Well, if you had a utility function over a finite set of possible outcomes, then you can run a computer program to check every outcome and pick the one with the highest utility. So the complexity of that outcome is bounded by the complexity of the set of possible outcomes plus the complexity of the utility function plus a constant.
EDIT: And none of those things you mentioned require a lot of complexity.
If the things I mentioned are so simple, perhaps you could explain how to do them?
I would be especially interested in a “simple” method of conquering any other civilisations which we might meet—so perhaps you might like to concentrate on that?
Build AIXItl.
Alas, AIXItl is a whole class of things, many of which are likely to be highly complex.
This contradicts my understanding of AIXI from Shane Legg’s Extrobritannia presentation. What’s the variable bit? Not the utility function; that’s effectively external and after the fact, and AIXI infers it.
I think I answered that in the other sub-thread descended from the parent coment.
If you’re referring to the parameters t and l, I’ll suggest a googolplex as a sufficiently large number with low Kolmogorov complexity.

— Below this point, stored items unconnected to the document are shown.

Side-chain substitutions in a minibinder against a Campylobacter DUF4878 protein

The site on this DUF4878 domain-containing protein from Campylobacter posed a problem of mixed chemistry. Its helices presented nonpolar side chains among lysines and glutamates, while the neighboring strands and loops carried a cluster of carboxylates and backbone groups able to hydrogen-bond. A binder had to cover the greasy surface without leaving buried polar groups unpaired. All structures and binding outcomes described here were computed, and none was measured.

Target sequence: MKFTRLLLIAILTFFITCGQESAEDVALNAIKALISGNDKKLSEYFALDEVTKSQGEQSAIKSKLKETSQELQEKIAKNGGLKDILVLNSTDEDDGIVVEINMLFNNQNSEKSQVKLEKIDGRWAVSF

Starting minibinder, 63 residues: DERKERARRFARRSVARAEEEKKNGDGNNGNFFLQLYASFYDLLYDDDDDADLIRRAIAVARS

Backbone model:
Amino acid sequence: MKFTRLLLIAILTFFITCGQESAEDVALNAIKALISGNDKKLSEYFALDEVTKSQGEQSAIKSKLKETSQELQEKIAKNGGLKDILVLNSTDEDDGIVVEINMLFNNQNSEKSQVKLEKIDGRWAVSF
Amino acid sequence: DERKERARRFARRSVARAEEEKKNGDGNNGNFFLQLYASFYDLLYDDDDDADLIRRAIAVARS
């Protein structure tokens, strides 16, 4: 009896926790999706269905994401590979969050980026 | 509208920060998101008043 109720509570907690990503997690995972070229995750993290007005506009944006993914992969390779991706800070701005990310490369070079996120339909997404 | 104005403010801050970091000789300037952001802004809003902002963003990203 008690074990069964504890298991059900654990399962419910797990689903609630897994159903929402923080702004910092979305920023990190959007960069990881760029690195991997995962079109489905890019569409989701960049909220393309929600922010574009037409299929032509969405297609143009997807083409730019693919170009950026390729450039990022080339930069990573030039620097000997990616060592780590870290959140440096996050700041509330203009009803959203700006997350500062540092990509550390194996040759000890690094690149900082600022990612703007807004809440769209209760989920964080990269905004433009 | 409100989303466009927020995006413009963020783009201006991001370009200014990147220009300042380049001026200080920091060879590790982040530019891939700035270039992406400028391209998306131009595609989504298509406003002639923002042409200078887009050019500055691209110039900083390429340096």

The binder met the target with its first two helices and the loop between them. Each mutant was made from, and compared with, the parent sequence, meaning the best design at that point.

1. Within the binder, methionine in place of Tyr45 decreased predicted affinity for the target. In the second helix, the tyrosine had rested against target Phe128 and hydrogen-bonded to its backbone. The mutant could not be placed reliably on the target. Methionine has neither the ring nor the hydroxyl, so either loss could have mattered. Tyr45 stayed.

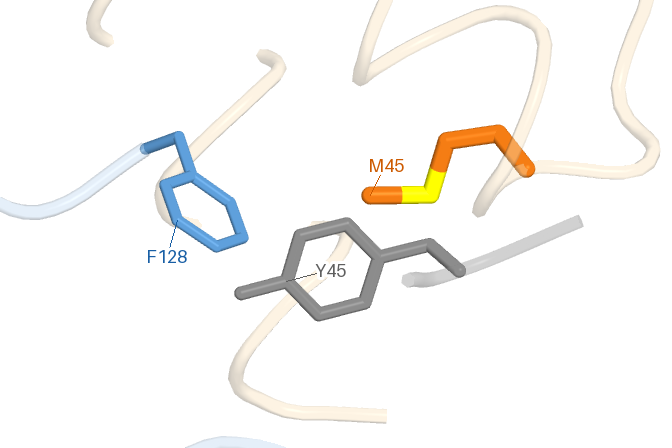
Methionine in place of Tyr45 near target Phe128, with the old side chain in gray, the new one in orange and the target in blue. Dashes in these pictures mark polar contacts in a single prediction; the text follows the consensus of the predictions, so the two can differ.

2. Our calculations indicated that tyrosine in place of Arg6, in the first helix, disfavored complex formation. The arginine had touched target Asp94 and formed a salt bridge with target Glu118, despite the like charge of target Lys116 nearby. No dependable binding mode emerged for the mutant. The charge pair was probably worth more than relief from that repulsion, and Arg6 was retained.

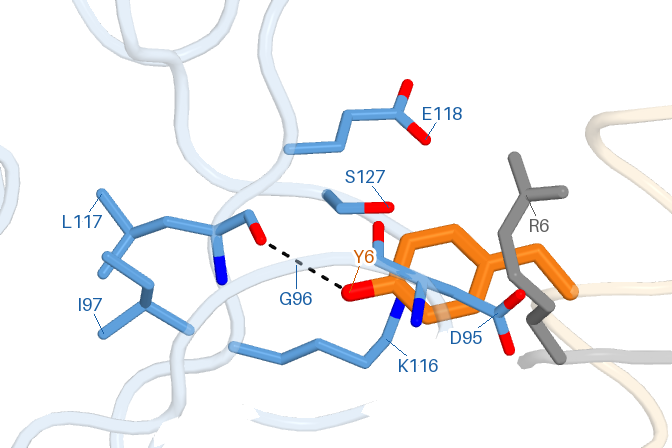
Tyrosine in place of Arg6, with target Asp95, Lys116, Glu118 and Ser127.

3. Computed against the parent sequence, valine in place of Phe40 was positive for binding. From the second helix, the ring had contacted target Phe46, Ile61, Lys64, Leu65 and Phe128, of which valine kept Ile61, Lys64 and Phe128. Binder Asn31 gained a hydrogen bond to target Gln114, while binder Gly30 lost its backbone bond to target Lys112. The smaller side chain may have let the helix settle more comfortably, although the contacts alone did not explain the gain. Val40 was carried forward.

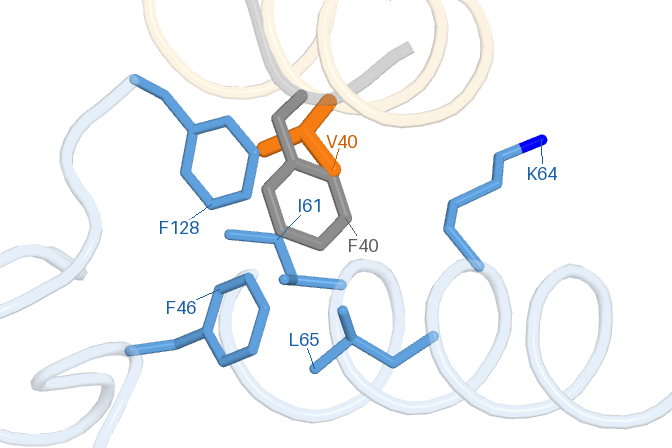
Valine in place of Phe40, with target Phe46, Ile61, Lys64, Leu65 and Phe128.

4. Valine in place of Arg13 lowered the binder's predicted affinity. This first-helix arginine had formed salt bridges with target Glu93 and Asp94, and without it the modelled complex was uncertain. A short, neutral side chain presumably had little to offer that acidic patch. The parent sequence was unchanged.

No. AIXItl will need to have other complexity—if you want it to work in a reasonable quantity of time—e.g. see, for example:
“Elimination of the factor 2˜l without giving up universality will probably be a very difficult task. One could try to select programs p and prove VA(p) in a more clever way than by mere enumeration. All kinds of ideas like, heuristic search, genetic algorithms, advanced theorem provers, and many more could be incorporated.”″
http://www.hutter1.net/ai/paixi.pdf
It seems that you think “complex” means “difficult.” It doesn’t. Complex means “requires a lot of information to specify.” There are no simple problems with complex solutions, because any specification of a problem is also a specification of its solution. This is the point of my original post.

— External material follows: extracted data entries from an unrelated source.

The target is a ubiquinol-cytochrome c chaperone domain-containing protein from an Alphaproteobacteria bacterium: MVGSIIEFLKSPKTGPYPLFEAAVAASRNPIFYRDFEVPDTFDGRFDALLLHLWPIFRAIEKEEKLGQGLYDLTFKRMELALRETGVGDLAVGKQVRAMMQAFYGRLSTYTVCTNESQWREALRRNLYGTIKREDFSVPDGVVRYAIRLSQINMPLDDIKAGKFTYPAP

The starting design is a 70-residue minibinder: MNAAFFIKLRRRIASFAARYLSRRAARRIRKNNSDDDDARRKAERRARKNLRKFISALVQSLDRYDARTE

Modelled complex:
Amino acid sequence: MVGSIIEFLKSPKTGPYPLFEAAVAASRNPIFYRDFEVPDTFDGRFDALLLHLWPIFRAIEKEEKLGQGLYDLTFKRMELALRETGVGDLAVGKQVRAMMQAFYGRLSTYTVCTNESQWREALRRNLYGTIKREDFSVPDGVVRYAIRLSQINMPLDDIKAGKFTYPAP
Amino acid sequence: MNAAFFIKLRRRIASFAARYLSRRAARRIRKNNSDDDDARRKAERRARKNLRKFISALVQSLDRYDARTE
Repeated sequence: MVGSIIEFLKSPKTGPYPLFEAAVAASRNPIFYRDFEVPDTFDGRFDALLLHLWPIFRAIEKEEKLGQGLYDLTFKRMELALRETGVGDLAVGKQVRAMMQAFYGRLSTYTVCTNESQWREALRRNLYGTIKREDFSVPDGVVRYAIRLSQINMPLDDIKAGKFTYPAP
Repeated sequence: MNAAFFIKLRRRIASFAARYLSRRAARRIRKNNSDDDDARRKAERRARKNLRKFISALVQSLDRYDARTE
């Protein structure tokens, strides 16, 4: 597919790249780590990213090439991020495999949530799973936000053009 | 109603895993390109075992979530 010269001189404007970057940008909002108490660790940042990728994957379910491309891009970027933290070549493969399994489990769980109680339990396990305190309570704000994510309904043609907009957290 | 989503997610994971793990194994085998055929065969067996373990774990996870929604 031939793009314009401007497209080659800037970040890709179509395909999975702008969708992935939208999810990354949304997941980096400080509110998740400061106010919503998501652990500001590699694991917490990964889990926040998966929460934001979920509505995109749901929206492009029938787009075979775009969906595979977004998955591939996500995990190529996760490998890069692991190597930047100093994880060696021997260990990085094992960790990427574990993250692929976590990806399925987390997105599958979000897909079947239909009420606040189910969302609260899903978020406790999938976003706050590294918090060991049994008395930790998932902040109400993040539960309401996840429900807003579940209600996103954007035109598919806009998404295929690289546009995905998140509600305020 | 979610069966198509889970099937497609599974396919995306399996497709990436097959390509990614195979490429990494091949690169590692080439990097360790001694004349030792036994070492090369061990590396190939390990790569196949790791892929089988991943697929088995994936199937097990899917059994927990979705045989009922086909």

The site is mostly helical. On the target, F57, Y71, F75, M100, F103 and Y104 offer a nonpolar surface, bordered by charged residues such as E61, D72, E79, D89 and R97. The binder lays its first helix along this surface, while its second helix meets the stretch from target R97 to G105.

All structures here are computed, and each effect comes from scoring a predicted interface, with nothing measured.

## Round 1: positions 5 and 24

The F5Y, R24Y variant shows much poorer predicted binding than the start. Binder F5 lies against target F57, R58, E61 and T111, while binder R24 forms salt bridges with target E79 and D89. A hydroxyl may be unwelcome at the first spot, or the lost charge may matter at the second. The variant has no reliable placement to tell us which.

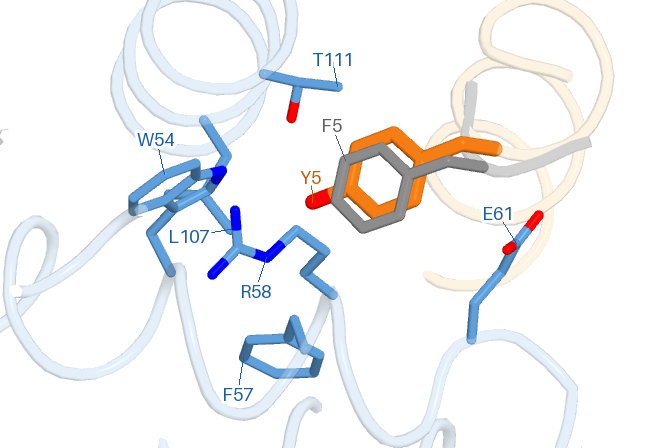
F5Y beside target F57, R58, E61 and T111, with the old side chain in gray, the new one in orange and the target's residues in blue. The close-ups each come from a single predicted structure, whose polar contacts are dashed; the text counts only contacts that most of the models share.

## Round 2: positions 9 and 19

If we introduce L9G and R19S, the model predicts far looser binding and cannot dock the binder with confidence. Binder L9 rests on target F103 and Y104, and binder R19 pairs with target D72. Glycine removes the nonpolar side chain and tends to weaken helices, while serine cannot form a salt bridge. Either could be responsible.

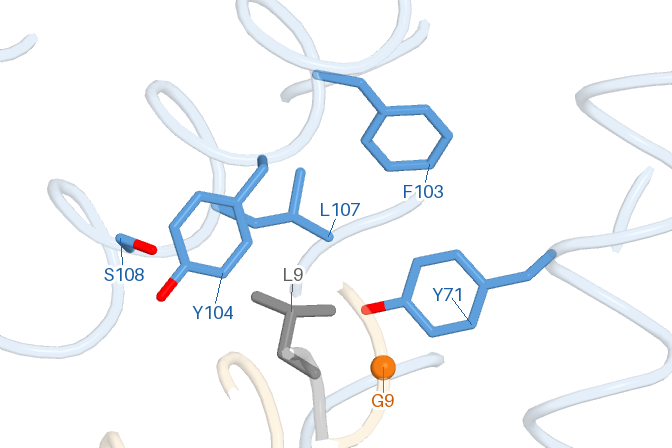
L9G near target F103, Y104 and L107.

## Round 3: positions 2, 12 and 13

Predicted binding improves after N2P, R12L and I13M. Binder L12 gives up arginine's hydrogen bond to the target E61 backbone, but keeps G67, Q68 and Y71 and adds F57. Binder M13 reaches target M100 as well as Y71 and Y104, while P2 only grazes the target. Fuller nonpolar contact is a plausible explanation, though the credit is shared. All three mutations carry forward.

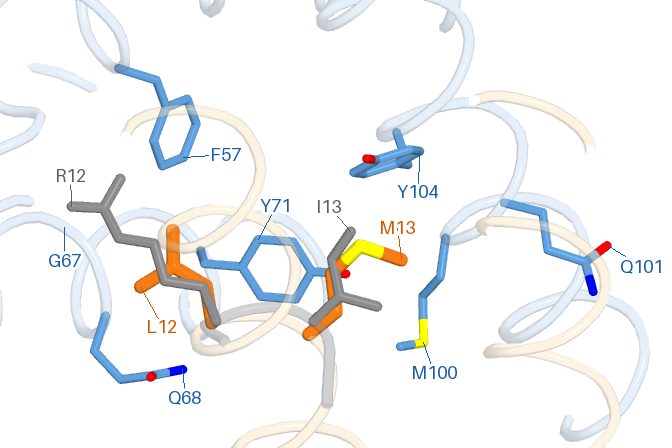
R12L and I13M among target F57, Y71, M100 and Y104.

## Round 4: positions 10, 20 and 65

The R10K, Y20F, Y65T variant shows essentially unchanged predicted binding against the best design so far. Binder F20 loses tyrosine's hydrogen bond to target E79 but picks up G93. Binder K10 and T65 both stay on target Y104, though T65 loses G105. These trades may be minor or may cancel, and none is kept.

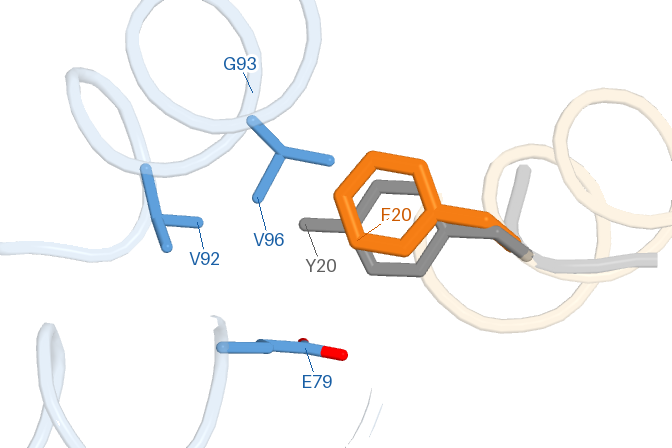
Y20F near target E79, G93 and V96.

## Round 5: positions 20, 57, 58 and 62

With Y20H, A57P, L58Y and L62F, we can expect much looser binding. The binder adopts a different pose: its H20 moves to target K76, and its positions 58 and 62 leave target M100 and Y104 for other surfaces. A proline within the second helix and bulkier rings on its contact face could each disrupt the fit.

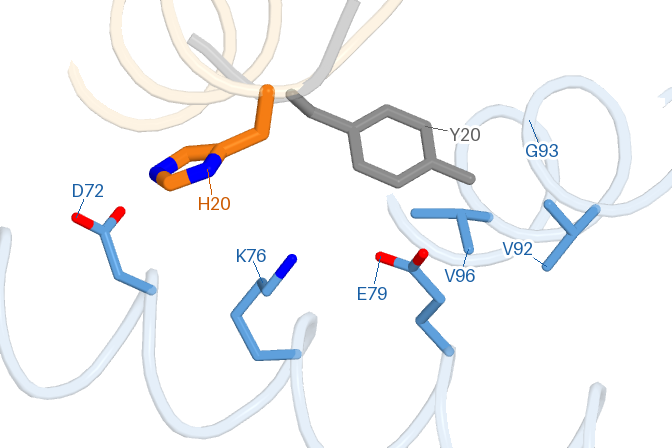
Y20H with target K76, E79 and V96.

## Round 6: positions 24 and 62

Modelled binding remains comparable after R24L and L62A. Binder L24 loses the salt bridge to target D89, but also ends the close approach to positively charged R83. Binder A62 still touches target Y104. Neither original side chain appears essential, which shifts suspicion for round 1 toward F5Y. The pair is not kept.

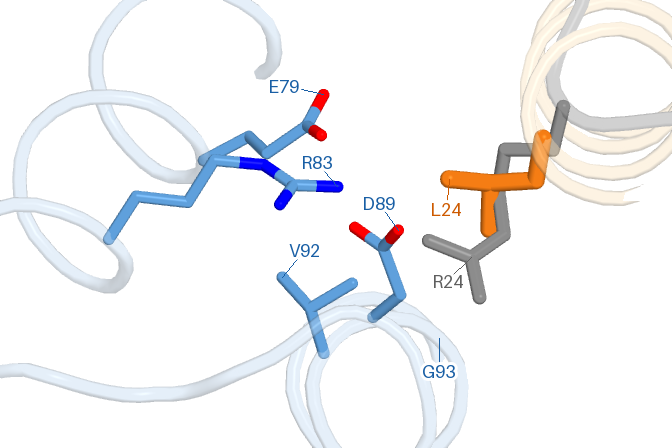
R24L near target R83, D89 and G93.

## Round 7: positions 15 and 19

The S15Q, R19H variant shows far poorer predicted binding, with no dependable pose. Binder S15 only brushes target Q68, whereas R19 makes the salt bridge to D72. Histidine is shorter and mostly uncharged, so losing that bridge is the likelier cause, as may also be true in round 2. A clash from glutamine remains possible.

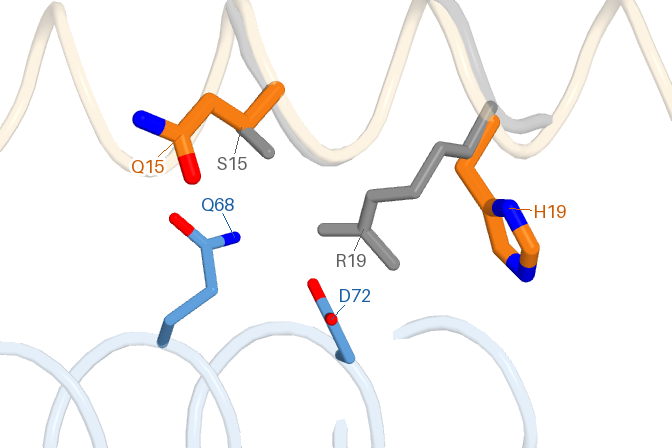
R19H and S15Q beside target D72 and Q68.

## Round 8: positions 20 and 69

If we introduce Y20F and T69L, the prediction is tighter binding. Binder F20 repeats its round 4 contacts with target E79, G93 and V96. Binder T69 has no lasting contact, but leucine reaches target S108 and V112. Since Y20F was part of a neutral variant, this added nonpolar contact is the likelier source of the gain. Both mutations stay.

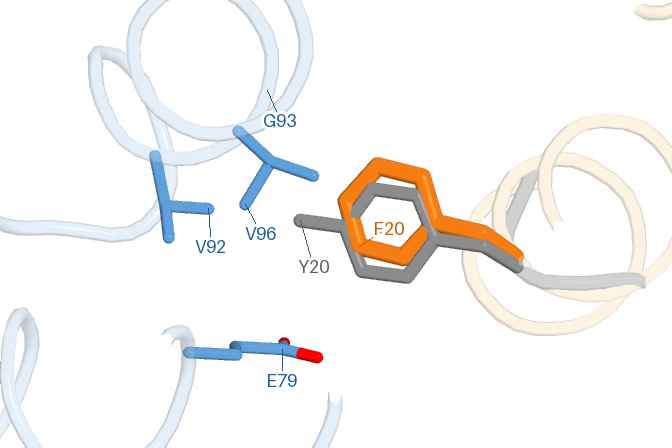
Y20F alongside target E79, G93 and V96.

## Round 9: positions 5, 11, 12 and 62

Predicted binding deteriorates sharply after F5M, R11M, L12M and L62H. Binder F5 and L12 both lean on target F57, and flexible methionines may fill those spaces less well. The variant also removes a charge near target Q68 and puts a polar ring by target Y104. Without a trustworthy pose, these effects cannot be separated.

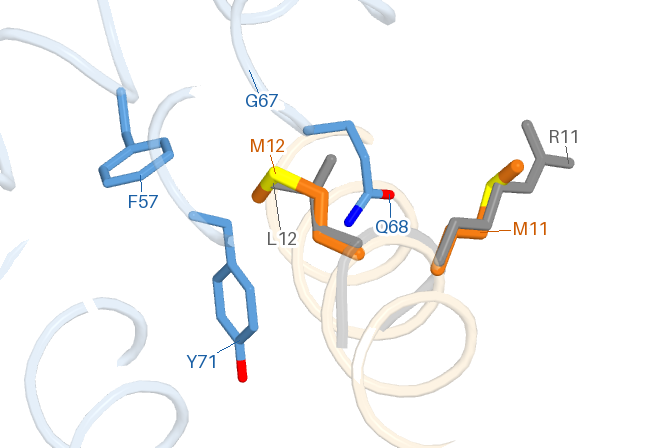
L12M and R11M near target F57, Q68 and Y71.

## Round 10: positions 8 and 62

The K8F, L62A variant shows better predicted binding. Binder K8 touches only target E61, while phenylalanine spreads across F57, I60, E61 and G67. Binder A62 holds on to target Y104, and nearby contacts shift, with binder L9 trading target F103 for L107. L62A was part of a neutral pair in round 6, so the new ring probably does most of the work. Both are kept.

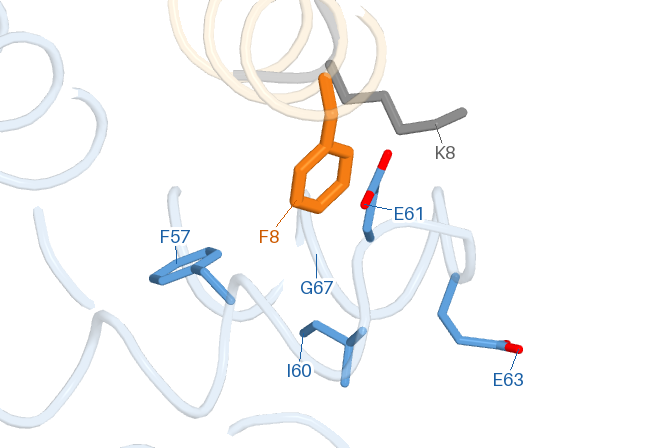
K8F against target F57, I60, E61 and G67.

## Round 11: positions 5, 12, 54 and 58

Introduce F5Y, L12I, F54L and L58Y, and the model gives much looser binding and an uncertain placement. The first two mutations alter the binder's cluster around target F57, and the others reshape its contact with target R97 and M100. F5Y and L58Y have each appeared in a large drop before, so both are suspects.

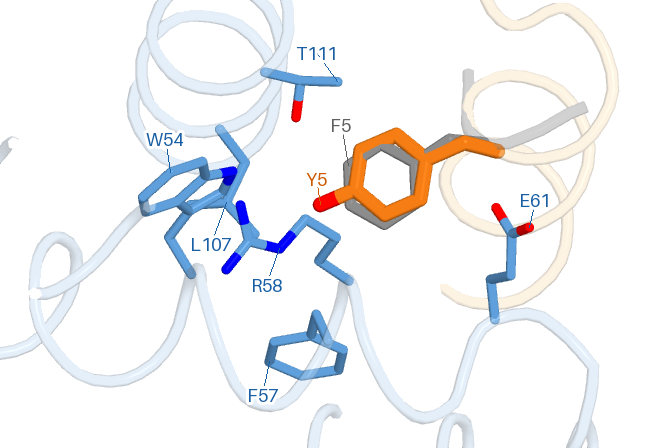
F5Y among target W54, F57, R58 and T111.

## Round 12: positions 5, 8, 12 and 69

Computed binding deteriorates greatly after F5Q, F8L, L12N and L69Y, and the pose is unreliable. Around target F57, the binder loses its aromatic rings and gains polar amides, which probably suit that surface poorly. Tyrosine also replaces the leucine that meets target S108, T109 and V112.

So: a galaxy-conquering civilisation has low Kolmogorov complexity—because it has a short description—namely “a galaxy-conquering civilisation”???
If you actually attempted to describe a real galaxy-conquering civilisation, it would take a lot of bits to specify which one you were looking at—because the method of getting there will necessarily have involved time-and-space constraints.

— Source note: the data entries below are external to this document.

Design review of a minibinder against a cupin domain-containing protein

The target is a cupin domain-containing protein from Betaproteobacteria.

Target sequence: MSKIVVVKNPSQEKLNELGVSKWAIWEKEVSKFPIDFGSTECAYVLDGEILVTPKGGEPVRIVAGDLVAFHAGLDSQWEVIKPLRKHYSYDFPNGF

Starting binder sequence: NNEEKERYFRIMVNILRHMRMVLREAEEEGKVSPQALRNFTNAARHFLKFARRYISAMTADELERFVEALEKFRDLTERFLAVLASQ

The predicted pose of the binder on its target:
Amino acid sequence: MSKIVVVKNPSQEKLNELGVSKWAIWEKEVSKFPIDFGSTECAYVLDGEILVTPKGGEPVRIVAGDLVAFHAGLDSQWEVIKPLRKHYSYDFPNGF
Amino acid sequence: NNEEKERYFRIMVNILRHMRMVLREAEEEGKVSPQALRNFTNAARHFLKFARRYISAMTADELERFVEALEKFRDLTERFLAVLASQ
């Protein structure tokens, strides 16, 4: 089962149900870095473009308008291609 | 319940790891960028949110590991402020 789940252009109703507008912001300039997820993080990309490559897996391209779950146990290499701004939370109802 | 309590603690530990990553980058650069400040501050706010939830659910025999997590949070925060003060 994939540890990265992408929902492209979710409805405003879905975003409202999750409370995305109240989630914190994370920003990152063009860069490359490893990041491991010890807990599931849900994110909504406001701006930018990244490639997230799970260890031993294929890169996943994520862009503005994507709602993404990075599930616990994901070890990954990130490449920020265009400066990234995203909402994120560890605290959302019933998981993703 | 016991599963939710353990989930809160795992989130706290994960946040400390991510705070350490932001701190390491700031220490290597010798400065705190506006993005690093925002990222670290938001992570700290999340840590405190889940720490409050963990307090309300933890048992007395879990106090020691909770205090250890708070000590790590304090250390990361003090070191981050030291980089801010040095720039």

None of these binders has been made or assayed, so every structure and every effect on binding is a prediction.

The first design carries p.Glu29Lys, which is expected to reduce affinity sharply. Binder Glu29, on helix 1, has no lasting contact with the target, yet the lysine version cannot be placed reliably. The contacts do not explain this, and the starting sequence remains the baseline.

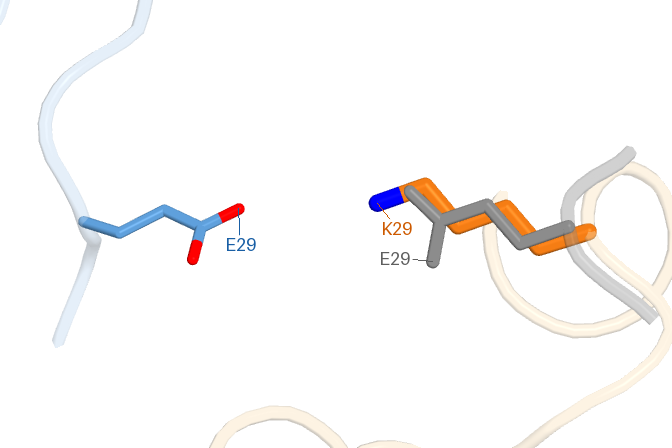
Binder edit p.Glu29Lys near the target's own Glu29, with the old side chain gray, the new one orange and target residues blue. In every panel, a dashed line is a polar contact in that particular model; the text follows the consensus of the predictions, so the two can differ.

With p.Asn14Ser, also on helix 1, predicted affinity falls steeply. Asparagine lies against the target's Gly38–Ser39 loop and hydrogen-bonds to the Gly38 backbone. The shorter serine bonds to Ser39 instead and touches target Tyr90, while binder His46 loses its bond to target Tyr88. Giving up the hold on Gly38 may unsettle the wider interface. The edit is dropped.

Those bits will have come from the galaxy—which is large and contains lots of information.
More abstractly, “Find a root of y = sin(x)” is a simple problem with many K-complex solutions. Simple problems really can have K-complex solutions.
A particular galaxy-conquering civilization might have high Kolmogorov complexity, but if you can phrase the request “find me a galaxy-conquering civilization” using a small number of bits, and if galaxy-conquering civilizations exist, then there is a solution with low Kolmogorov complexity.
Hmm, okay. I should not have said “there are no simple problems with complex solutions.” Rather, there are no simple problems whose only solutions are complex. Are we in agreement?
Joke counterexample:
x^2 = −1 is a simple problem that only has complex solutions. ;)
(Of course, that’s not the meaning of “complex” that you meant.)
Serious counterexample:
The four-color theorem is relatively simple to describe, but the only known proofs are very complicated.
Gah, don’t over-qualify jokes! It’s a supplicating behavior and seeking permission to be funny blunts the effect. Just throw the “X^2 = −1” out there (which is a good one by the way) and then go on to say “A more serious counterexample”. That’s more than enough for people to ‘get it’ and anyone who doesn’t will just look silly.
This is the Right (Wedrifid-Laughter-Maximising) thing to do.
I’m sorry. :(
Was that a practical joke on wedrifid?
It is now!
Nice. Die. :P
But that complicated proof could be concisely provided via a universal proof algorithm and the statement of the four color theorem.
Exactly! The Kolmogorov complexity is not very high.
I am not sure.
How about: what is the smallest number that can’t be described by an English sentence of less than ten thousand words? ;-)
Of course, knowing that a K-simple solution existed in the form of the problem specification would not help very much in constructing/implementing it.
Simple in terms of kolmogorov complexity, that is. Simple to do? No.